Ask that same question about CIT today, though, and the best answer would be: Who knows?
Last month U.S. banking regulators approved new rules that would treat all bank-holding companies with more than $50 billion of assets as systemically important financial institutions, based on average total assets for their previous four quarters. For CIT, which exited bankruptcy in December 2009, that figure was $50.7 billion as of June 30.
No one is sure what exactly this new designation means -- except that, on paper at least, it’s more likely now than it was two years ago that regulators would intervene to stabilize a collapsing CIT. Somehow, in the government’s eyes, CIT is more important to the financial system today than it was when it blew up, even though it has about $20 billion less in assets.
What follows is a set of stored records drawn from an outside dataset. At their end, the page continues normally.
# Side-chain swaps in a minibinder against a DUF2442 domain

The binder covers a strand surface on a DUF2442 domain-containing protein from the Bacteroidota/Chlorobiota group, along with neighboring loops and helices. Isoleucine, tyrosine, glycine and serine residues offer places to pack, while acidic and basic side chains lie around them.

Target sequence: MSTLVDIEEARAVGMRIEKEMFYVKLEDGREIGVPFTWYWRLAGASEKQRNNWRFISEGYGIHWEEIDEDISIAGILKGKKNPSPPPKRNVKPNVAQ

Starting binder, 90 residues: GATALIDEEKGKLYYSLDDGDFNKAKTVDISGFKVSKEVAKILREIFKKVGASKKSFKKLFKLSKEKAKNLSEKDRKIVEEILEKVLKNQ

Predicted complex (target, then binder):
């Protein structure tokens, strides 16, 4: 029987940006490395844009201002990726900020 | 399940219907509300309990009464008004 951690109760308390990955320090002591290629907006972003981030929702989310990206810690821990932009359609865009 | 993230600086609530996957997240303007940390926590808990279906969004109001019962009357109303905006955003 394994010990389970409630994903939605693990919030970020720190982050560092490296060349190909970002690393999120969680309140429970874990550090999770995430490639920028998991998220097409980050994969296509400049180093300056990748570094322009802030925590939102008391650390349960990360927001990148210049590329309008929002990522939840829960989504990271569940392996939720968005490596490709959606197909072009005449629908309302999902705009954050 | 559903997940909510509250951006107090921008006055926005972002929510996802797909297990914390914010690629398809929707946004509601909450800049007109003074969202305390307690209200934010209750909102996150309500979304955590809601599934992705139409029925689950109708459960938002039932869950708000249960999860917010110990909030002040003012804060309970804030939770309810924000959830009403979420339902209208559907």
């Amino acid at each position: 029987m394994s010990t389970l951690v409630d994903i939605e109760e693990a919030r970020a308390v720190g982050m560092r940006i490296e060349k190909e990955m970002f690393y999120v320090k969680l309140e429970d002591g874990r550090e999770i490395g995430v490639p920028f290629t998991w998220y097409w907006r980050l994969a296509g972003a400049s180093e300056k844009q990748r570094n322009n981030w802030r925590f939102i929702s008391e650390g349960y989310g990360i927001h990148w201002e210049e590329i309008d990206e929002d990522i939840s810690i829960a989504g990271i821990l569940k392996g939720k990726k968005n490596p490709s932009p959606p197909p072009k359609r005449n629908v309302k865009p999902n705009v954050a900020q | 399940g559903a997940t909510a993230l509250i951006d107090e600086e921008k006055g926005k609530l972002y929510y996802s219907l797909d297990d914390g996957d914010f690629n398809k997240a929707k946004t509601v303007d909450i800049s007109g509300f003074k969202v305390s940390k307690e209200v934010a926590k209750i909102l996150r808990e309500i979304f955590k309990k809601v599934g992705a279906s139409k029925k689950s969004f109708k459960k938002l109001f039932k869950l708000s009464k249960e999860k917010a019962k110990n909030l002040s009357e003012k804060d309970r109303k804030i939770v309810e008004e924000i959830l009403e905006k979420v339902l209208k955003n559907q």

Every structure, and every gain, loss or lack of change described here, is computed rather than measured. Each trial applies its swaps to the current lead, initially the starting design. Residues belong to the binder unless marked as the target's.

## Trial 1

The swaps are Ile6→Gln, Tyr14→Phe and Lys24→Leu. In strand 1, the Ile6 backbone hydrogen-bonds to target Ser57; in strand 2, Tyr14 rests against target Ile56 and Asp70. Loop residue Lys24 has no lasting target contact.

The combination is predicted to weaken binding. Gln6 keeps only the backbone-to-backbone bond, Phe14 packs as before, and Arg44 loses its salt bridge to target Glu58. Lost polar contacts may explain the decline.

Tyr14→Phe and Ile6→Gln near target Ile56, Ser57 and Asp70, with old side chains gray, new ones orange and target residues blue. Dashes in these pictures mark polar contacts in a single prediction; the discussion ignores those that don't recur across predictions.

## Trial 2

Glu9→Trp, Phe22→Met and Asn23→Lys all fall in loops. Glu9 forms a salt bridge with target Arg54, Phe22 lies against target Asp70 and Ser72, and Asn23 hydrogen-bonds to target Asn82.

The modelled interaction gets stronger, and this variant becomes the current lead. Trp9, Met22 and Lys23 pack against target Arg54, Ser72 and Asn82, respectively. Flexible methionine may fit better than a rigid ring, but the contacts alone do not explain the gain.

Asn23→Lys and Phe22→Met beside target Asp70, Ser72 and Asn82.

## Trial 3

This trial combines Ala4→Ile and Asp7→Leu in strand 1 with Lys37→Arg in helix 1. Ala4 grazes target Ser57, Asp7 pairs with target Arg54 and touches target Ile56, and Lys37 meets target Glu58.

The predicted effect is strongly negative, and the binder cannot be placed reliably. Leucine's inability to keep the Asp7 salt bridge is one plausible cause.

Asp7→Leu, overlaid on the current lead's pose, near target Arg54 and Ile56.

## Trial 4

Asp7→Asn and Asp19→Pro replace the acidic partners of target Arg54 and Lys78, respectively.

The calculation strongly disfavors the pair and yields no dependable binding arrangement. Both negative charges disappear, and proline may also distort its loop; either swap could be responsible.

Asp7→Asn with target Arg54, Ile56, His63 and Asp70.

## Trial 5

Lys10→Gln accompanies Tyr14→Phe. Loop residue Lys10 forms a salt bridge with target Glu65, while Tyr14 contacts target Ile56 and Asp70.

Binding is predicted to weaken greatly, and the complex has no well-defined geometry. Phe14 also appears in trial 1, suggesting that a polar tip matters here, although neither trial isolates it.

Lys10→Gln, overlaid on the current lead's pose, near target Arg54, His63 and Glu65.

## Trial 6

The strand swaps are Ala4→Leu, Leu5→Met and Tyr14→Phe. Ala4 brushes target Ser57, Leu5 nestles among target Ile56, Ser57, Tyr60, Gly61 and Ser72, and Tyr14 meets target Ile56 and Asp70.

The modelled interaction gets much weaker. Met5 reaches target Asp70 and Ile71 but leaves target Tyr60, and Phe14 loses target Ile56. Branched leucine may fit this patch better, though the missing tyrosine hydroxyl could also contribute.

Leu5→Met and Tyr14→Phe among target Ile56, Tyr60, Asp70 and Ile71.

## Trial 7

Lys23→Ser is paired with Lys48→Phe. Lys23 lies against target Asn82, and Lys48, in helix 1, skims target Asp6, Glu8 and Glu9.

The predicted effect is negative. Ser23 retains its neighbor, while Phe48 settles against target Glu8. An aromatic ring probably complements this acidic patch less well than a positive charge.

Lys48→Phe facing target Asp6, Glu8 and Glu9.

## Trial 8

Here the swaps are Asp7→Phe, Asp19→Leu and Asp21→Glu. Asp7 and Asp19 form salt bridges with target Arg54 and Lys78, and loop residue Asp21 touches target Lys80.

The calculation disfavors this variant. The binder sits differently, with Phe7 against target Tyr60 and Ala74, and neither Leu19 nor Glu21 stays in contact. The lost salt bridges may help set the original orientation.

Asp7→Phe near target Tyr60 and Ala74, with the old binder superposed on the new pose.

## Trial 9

The newfound uncertainty also has a mirror image. Not long ago it would have been pretty much unthinkable to assert that American International Group Inc. and Ally Financial Inc. didn’t have the U.S. Treasury Department’s full backing. (Ally is the lender formerly known as GMAC that once was the finance arm of General Motors Co.) The government bailed them out numerous times and remains the majority owner of both companies. Yet lately their bond prices have been plunging.
By the Numbers
AIG’s $800 million of 4.875 percent notes due in September 2016 were trading this week for about 92 cents on the dollar, down from 99 cents when AIG issued the bonds last month. If investors were fully confident the government would stand behind AIG’s debt, they wouldn’t demand a 6.7 percent annual yield, compared with 0.9 percent for Treasuries of the same duration. Ally’s $2 billion of 8 percent notes due in November 2031 fetched 85 cents on the dollar, for a 9.7 percent yield, down from 110 cents in July.
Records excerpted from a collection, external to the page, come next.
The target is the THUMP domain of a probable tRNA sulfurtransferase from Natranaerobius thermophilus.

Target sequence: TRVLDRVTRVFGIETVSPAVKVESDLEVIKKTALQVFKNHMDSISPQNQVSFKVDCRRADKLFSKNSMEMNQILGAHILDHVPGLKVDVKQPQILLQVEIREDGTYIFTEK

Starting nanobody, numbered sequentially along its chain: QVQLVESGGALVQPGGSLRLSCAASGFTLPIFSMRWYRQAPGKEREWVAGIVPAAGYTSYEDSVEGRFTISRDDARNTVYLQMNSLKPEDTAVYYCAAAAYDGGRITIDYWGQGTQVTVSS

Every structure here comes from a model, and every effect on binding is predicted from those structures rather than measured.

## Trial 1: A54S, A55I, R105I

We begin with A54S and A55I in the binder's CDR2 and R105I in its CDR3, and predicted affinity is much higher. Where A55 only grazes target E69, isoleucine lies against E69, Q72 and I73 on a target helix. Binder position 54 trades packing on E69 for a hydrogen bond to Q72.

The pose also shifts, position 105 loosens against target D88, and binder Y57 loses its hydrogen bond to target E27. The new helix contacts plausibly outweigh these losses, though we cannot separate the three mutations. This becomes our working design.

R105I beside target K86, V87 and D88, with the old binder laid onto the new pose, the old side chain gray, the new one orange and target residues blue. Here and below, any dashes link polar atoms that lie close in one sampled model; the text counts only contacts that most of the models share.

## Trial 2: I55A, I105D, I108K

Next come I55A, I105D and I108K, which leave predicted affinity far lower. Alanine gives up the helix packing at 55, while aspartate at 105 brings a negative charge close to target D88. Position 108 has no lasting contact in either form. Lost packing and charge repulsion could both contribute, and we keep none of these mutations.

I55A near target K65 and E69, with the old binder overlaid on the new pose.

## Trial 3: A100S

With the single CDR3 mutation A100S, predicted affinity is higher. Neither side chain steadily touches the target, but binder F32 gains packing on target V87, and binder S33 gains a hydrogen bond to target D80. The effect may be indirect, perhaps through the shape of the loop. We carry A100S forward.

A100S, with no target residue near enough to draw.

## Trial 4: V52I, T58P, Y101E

What gives? One possible explanation is that the government keeps sending mixed signals about its intentions, mainly because it has no idea what they are. The Dodd-Frank Act passed by Congress last year prohibits equity injections of the sort we saw under the $700 billion Troubled Asset Relief Program. Yet it doesn’t end taxpayer-supported bailouts.
Consider the liquidation plan outlined in Dodd-Frank for dismantling a systemically important bank. The act would let the Federal Deposit Insurance Corp. borrow money from the Treasury to finance a company’s operations for as long as five years, shielding bondholders and counterparties from immediate losses as a way to promote calm and head off bank runs. Putting CIT on the important list would tell creditors they might get special protections unavailable at most other companies.
Weighing the Backlash
At the same time, the public backlash against government bailouts of any sort would seem to make them less likely than three years ago. The odds that Congress would pass TARP II look slim, as long as Republicans control the House of Representatives.
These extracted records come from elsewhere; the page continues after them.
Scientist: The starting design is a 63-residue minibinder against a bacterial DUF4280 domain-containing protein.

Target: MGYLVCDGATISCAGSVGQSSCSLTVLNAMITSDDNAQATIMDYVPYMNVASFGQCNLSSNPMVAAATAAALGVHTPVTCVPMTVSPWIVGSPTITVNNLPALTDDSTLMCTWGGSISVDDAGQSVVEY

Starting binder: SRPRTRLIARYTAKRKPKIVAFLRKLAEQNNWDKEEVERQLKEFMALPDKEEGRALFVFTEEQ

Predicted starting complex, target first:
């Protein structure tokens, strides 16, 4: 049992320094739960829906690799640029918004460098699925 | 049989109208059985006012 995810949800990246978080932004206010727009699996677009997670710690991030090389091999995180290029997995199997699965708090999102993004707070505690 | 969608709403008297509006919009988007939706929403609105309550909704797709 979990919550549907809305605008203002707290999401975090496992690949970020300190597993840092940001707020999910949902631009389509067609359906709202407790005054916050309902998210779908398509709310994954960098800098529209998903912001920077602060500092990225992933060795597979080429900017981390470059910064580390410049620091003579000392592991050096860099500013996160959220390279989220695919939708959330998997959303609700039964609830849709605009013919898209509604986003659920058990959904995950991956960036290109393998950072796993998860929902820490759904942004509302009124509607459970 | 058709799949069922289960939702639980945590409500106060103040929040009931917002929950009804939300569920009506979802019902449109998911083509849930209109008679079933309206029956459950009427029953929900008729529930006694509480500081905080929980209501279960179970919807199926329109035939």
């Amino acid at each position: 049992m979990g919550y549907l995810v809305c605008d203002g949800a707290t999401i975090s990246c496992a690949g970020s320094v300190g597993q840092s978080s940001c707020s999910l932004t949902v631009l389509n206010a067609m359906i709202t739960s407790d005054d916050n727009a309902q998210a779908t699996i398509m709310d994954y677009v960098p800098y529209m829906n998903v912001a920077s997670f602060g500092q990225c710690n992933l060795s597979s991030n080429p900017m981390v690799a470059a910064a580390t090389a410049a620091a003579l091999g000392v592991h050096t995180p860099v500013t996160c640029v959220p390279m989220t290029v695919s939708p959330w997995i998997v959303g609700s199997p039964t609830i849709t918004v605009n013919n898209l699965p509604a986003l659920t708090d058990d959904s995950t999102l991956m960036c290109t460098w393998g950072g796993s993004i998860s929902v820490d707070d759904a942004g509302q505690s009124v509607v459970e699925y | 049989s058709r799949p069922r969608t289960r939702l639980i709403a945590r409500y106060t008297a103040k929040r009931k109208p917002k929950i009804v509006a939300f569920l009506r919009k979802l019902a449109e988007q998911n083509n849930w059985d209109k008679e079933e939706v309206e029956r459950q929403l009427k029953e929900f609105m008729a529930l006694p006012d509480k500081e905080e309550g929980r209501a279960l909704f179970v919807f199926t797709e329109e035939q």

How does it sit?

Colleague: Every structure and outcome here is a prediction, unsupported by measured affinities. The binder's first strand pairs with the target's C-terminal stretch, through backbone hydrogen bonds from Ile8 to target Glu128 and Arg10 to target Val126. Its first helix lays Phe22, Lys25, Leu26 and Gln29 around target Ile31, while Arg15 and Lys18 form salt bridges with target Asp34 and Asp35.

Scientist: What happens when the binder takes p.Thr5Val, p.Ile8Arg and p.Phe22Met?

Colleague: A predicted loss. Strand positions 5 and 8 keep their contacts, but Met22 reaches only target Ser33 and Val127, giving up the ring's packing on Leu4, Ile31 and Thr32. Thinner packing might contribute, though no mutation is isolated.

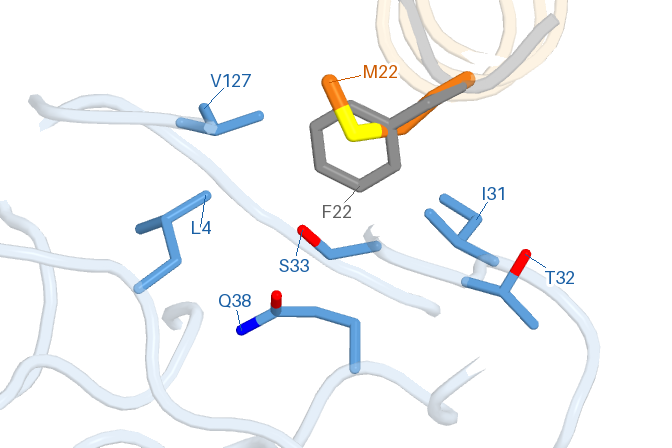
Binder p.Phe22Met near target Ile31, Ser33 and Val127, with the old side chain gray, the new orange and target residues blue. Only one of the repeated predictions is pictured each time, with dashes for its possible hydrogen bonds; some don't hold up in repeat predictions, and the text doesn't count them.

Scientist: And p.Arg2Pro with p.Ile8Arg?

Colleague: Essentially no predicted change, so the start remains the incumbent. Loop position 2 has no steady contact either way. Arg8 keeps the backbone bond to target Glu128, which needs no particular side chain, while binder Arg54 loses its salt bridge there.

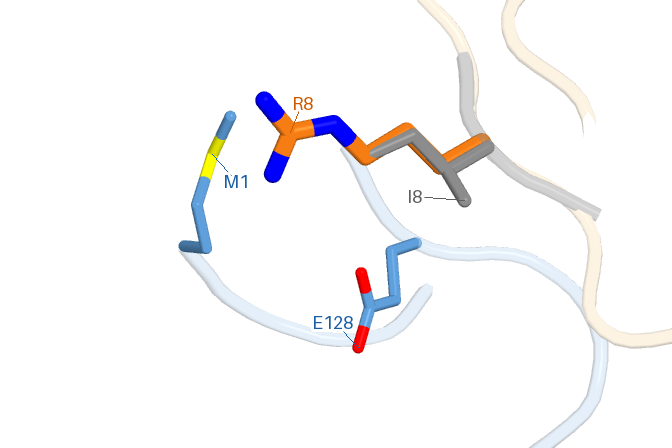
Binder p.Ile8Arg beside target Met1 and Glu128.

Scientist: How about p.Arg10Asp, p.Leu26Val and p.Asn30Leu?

Small wonder, then, that investors have gotten panicky about the common shares of the biggest U.S. financial companies, such as Bank of America Corp., Citigroup Inc. and Morgan Stanley, which trade for far less than what their balance sheets say their net assets are worth. If AIG doesn’t have an unswerving federal safety net, maybe those other companies don’t anymore either. Nobody knows for sure.
Meanwhile, the notion that CIT could pose a genuine threat to the financial system seems as unrealistic as the idea that the U.S. might let Bank of America, Citigroup or Morgan Stanley fail. Ditto for Ally, with its $179 billion of assets, making it a midget compared with Bank of America, which has $2.3 trillion of assets. Yet Dodd-Frank tells us no bank is fail-proof nowadays, assuming Congress doesn’t change its mind, which it could, like it did in 2008.
For most European governments, the question of whether they would save their countries’ largest banks in the face of the region’s debt crisis hinges mostly on whether they have the wherewithal to do it. There’s little doubt France would if it could, for example. In the U.S., the question is more about whether the government has the political will.
At the rate the markets are going, we may find out the answers sooner than anyone would like.
(Jonathan Weil is a Bloomberg View columnist. The opinions expressed are his own.)